__Exercise__. Within the records below, how many lines hold the string "sequence"? State that number and nothing else.

__Stored items from a collection__.
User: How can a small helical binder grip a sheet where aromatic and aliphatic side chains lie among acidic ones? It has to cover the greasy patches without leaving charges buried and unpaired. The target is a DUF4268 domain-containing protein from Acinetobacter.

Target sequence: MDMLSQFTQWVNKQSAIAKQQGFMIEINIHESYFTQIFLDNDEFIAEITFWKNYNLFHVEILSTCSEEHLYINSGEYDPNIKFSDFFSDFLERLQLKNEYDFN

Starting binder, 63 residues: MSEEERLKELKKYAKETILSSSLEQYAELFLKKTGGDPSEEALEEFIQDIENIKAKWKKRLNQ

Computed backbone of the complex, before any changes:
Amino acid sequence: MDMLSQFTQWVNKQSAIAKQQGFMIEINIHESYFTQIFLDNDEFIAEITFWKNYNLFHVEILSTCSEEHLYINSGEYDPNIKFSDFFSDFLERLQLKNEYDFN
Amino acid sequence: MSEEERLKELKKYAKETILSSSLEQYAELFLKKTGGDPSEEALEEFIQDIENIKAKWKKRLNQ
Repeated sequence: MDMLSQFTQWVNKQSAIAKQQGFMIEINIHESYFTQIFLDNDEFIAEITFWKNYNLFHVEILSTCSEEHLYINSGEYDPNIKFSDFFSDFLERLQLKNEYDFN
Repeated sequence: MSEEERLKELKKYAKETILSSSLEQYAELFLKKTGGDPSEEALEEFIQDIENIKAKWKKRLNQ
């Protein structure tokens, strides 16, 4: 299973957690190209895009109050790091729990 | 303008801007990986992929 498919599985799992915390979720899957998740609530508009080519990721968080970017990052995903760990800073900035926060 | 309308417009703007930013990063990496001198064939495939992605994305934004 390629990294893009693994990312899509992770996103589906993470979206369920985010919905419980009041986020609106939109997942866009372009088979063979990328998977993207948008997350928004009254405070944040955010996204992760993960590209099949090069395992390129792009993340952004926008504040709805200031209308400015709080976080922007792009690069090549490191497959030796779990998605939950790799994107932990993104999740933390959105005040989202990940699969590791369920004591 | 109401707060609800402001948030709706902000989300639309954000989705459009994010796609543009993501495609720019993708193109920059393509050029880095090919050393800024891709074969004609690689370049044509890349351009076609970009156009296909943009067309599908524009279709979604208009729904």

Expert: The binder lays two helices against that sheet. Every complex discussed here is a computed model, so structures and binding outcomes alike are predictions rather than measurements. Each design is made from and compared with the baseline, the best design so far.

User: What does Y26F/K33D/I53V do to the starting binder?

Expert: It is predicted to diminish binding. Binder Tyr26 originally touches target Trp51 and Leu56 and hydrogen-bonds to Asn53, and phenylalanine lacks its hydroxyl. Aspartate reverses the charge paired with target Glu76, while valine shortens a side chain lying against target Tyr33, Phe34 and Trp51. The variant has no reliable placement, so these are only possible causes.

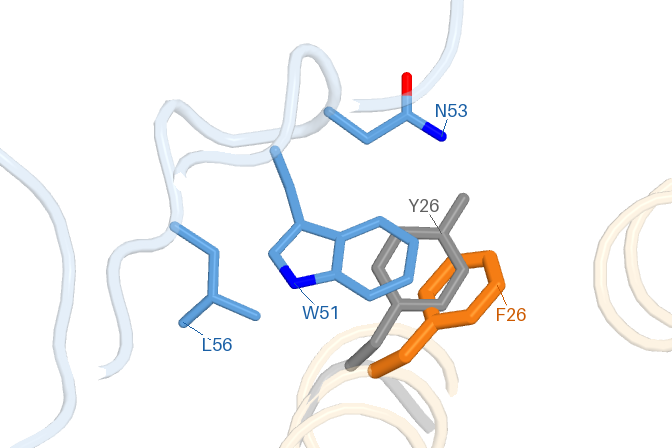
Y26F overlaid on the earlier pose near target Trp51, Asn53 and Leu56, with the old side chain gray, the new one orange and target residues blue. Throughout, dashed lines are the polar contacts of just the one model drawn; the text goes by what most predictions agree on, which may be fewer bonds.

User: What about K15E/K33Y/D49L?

__Your solution__. 5